## TASK:
Would you please repeat exactly the entries below, starting at the line with "Flag on H46M: a" and ending at the line with "Flag on R12K, L16F", and nothing outside that range? Leave out the pictures.

(LISTED RECORDS begins)

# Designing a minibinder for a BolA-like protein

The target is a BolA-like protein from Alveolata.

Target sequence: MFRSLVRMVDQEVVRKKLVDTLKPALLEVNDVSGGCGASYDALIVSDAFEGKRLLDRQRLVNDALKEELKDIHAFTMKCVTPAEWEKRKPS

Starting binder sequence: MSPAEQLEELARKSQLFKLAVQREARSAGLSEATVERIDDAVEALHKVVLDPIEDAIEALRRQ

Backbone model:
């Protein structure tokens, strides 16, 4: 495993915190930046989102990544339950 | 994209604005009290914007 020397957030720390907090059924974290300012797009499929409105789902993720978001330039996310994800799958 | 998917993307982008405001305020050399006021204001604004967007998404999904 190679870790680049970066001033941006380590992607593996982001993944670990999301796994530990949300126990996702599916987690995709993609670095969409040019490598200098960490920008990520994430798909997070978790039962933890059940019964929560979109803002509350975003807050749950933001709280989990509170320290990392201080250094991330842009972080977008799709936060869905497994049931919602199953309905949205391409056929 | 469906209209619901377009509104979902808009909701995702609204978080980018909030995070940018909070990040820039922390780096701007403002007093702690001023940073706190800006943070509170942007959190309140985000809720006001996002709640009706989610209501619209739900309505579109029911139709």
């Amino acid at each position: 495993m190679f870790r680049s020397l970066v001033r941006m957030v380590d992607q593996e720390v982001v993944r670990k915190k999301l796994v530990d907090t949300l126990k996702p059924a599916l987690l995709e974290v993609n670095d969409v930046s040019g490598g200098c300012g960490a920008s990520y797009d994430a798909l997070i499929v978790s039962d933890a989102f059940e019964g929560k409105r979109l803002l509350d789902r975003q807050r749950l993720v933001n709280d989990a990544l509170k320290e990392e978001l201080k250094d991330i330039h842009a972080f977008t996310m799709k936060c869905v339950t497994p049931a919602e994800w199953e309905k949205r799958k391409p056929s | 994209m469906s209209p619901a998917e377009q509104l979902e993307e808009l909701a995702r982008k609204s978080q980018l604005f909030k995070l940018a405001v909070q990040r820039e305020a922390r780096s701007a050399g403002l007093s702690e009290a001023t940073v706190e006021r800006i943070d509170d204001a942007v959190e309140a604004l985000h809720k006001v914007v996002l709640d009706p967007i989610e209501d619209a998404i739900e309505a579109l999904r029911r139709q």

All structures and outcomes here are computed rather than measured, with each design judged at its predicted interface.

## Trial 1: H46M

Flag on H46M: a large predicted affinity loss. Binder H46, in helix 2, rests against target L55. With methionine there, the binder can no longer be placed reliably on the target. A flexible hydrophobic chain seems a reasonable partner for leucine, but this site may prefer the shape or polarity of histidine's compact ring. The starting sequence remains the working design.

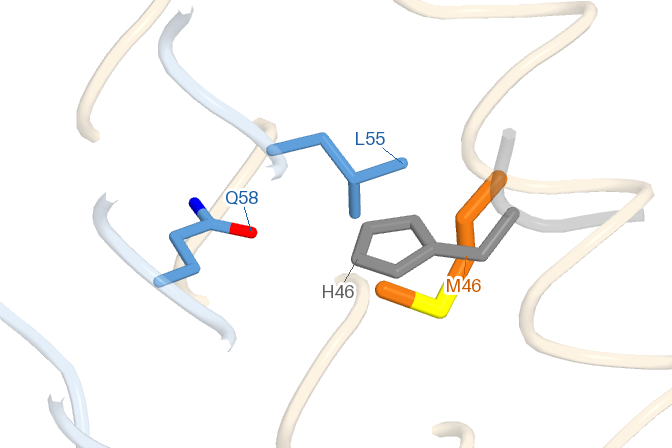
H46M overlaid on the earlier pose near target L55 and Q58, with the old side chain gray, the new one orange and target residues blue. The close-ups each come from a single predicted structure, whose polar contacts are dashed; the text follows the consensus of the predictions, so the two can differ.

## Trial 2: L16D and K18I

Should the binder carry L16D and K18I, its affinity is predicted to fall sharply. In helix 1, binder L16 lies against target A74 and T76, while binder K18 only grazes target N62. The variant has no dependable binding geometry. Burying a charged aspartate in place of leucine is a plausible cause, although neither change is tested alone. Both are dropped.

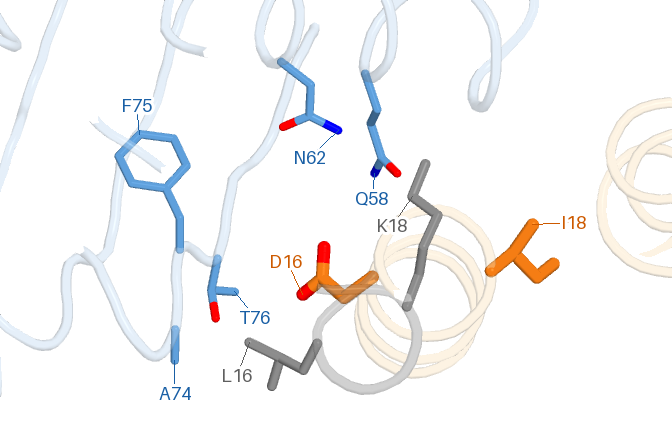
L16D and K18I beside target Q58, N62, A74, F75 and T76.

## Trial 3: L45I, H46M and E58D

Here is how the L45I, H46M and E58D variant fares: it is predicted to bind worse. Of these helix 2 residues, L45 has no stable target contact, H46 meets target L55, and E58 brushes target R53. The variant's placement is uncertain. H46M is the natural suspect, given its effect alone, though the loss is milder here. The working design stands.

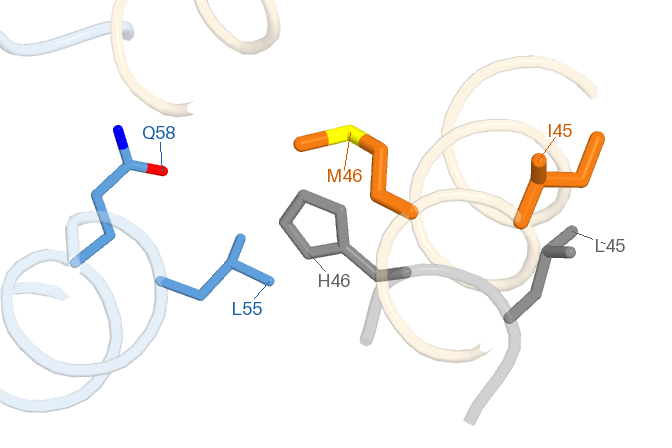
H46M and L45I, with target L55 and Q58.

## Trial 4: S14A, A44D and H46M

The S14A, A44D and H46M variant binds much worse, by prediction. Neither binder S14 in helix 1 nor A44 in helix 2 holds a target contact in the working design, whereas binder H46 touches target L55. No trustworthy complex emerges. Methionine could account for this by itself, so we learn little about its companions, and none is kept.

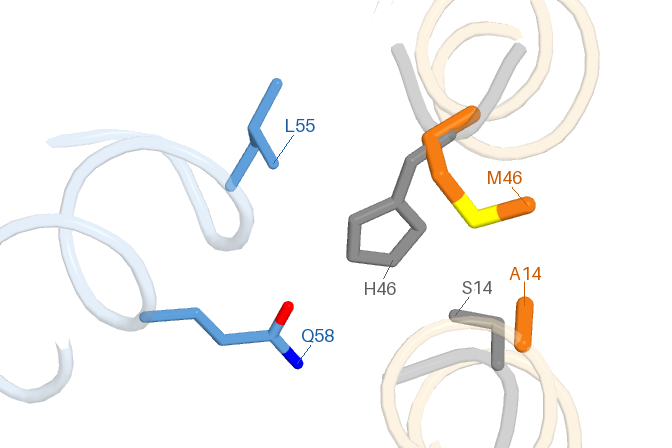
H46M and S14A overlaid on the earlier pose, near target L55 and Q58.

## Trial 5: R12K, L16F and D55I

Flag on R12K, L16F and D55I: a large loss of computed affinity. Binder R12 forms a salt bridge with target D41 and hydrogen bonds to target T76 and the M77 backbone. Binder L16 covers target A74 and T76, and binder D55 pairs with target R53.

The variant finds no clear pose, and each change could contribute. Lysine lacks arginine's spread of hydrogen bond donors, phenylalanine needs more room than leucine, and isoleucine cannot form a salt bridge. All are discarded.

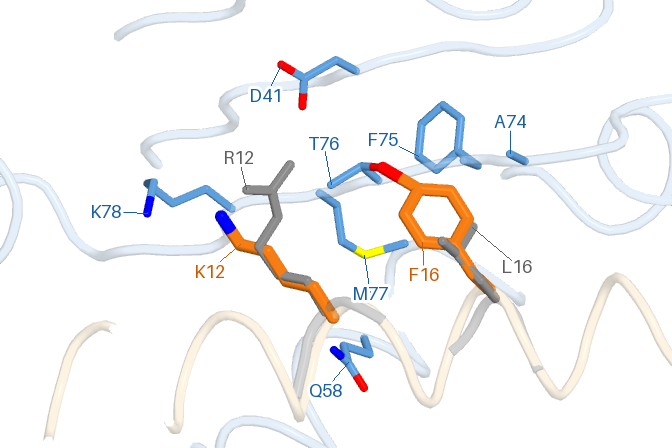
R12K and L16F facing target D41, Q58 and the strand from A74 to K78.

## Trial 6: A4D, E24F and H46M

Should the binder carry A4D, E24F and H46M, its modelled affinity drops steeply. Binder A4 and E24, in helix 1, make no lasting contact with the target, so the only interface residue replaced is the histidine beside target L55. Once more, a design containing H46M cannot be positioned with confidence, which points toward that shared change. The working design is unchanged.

(LISTED RECORDS ends)

## WRITTEN RESPONSE:
Flag on H46M: a large predicted affinity loss. Binder H46, in helix 2, rests against target L55. With methionine there, the binder can no longer be placed reliably on the target. A flexible hydrophobic chain seems a reasonable partner for leucine, but this site may prefer the shape or polarity of histidine's compact ring. The starting sequence remains the working design.

H46M overlaid on the earlier pose near target L55 and Q58, with the old side chain gray, the new one orange and target residues blue. The close-ups each come from a single predicted structure, whose polar contacts are dashed; the text follows the consensus of the predictions, so the two can differ.

## Trial 2: L16D and K18I

Should the binder carry L16D and K18I, its affinity is predicted to fall sharply. In helix 1, binder L16 lies against target A74 and T76, while binder K18 only grazes target N62. The variant has no dependable binding geometry. Burying a charged aspartate in place of leucine is a plausible cause, although neither change is tested alone. Both are dropped.

L16D and K18I beside target Q58, N62, A74, F75 and T76.

## Trial 3: L45I, H46M and E58D

Here is how the L45I, H46M and E58D variant fares: it is predicted to bind worse. Of these helix 2 residues, L45 has no stable target contact, H46 meets target L55, and E58 brushes target R53. The variant's placement is uncertain. H46M is the natural suspect, given its effect alone, though the loss is milder here. The working design stands.

H46M and L45I, with target L55 and Q58.

## Trial 4: S14A, A44D and H46M

The S14A, A44D and H46M variant binds much worse, by prediction. Neither binder S14 in helix 1 nor A44 in helix 2 holds a target contact in the working design, whereas binder H46 touches target L55. No trustworthy complex emerges. Methionine could account for this by itself, so we learn little about its companions, and none is kept.

H46M and S14A overlaid on the earlier pose, near target L55 and Q58.

## Trial 5: R12K, L16F and D55I

Flag on R12K, L16F and D55I: a large loss of computed affinity. Binder R12 forms a salt bridge with target D41 and hydrogen bonds to target T76 and the M77 backbone. Binder L16 covers target A74 and T76, and binder D55 pairs with target R53.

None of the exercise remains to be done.